Özellikle demir-çelik, çimento, petrokimya üzere sanayi alanlarında yeşil hidrojen kullanımını yaygınlaştırmalıyız. Alternatif hammadde kullanılarak üretilmiş eserleri, kamu alımlarıyla desteklemeliyiz. Ulaştırmada; demiryollarının nakliyattaki hissesinin artırılması, hibrit araçların yaygınlaştırılması, yakıtta hidrojen dönüşümü üzere uygulamaları arttırmalıyız. Sıfır emisyonlu toplu taşıma, bisiklet, lojistik nakliyeciliği üzere ulaşım tiplerinin kullanımını arttıracak adımları kararlılıkla atmalıyız.”
Sıfır atık
Sıfır atığa değinen Bakan Kurum,
Orman ve tarım yerlerinin yutak alan potansiyellerinin ölçülmesi, doğal karbon yutaklarının korunması için var olan politikalarımızı daha da güçlendirmeliyiz. Son olarak; iklim adaleti, iklim göçü ve adil geçişe dair ulusal tanımlamalarımızı hemen yapmalıyız” diye konuştu.

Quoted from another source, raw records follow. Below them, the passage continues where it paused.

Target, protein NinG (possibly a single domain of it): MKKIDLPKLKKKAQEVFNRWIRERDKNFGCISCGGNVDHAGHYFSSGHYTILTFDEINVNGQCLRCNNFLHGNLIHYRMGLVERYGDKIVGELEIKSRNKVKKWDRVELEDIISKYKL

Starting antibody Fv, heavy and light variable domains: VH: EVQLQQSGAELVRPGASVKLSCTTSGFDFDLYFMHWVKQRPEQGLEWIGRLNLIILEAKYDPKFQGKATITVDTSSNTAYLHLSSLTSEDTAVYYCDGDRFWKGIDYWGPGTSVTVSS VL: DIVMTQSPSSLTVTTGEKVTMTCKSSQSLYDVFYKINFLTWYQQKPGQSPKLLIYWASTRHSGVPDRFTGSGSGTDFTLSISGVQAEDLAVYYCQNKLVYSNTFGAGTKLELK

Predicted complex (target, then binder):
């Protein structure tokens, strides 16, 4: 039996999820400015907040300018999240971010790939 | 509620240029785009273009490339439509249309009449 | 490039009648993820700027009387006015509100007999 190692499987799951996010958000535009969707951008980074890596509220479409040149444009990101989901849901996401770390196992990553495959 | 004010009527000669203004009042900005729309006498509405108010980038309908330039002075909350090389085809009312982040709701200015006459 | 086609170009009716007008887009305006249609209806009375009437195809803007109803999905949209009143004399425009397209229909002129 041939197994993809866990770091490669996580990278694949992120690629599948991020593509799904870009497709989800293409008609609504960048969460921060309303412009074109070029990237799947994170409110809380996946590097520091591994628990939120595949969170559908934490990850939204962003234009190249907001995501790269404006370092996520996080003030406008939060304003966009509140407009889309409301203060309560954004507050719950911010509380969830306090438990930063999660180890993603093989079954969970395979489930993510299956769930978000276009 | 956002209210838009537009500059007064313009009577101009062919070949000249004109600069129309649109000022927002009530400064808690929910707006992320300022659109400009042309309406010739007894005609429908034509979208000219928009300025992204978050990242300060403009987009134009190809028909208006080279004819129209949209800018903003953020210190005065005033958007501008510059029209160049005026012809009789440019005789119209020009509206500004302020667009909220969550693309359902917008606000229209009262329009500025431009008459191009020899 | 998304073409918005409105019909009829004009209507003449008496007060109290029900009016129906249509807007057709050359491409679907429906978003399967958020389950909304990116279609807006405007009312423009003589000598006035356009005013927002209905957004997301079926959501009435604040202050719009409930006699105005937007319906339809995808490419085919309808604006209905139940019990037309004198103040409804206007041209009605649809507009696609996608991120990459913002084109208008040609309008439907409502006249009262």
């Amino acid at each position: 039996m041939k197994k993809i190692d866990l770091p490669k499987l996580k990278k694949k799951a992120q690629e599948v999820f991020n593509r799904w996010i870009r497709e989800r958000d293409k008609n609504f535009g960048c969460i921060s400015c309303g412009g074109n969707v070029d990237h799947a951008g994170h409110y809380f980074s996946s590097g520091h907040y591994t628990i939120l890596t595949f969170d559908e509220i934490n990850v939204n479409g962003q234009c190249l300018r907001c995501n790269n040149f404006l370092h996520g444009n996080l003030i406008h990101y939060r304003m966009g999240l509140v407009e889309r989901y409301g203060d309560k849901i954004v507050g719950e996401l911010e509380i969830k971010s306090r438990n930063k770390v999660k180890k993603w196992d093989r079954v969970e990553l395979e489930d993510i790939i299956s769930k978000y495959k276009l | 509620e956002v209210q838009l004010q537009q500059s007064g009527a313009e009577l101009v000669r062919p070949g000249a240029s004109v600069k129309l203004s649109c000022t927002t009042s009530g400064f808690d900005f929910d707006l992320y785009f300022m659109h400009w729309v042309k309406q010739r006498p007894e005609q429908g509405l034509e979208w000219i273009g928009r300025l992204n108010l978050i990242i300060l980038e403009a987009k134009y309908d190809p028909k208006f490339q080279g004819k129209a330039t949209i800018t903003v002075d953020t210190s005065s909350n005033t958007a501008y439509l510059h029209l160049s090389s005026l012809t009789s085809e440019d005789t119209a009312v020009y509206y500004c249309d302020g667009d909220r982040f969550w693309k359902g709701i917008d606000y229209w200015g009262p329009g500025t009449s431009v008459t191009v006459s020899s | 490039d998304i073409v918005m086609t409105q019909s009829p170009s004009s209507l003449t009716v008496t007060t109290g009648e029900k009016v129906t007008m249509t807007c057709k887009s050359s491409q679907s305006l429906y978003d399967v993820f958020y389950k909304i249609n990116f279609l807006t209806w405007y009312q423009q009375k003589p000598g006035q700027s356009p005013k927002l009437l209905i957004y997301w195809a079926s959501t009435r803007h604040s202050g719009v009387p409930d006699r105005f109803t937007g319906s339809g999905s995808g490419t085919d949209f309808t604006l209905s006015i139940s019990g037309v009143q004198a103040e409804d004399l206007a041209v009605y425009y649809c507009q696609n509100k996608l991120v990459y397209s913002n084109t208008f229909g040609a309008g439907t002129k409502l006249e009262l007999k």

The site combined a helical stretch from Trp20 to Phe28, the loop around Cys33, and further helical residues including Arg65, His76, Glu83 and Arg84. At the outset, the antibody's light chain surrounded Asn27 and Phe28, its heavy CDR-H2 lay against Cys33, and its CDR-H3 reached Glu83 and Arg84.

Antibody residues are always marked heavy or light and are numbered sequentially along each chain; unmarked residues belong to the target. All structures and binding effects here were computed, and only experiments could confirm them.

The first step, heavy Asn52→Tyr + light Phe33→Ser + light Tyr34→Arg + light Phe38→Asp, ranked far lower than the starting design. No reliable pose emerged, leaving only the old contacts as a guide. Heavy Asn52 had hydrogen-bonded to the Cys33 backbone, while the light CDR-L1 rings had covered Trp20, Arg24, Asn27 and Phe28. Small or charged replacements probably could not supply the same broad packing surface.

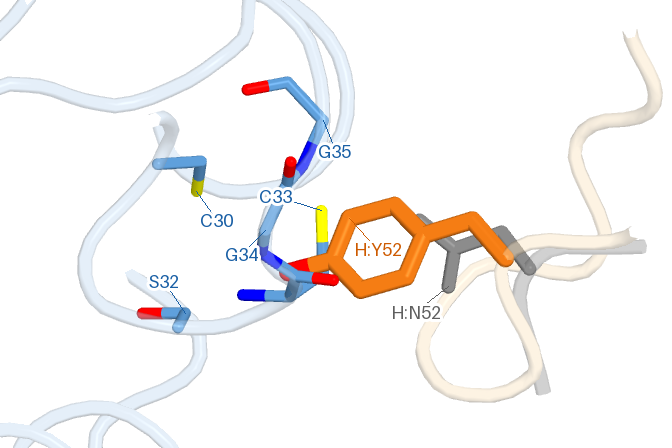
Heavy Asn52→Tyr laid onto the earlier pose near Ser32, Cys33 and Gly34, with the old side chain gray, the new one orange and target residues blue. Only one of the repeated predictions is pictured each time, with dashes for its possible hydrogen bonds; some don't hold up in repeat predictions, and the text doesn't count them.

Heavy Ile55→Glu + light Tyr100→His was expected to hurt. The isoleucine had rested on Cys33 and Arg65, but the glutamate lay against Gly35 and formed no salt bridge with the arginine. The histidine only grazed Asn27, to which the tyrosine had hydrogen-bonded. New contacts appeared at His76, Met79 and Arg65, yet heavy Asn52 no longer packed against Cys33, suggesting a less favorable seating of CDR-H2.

“İklim kanununa muhtaçlık var”
Bakan Kurum, Türkiye’nin ivedilikle kapsamlı bir iklim kanununa gereksinim olduğunu belirterek, ”İller Bankamızla mahallî idarelerimiz için; Dünya Bankası ve JICA iş birliğiyle 20 milyar liralık finansman paketini 2022 yılının birinci yarısında belediyelerimizin hizmetine sunuyoruz. Tüm bunların yanında; İklim Şuramızın katkı sağlayacağı çok değerli 2 temel sıkıntımız daha var. Biz bu mevzuları olmazsa olmaz görüyoruz. Nedir bu mevzular? İklim Kanunu ve Lokal İdarelerin Katkısı. Kanunlar, hukukun, devletin işleyişinin, kalkınmanın tek kaynağı değildir fakat vazgeçilmez kaynağıdır. Bu sebepten; Türkiye’nin hemen kapsamlı bir İklim Kanunu’na muhtaçlığı vardır. Hazırlıkları sürdürülen İklim Kanunu’nun Türkiye’nin önümüzdeki 100 yılını şekillendirecek çerçeve bir evrak olacağına inanıyoruz. İnşallah şura üyelerimiz ve kurullarımız; 7 farklı alana dair ortaya koyacakları yüzlerce farklı bakış açısından süzülerek gelen bilimsel altlıkları, İklim Kanunu’muza yansıtacaktır. Şanlı Meclisimize tüm çalışmalarını, ayrıntılarıyla sunacaktır’‘ dedi.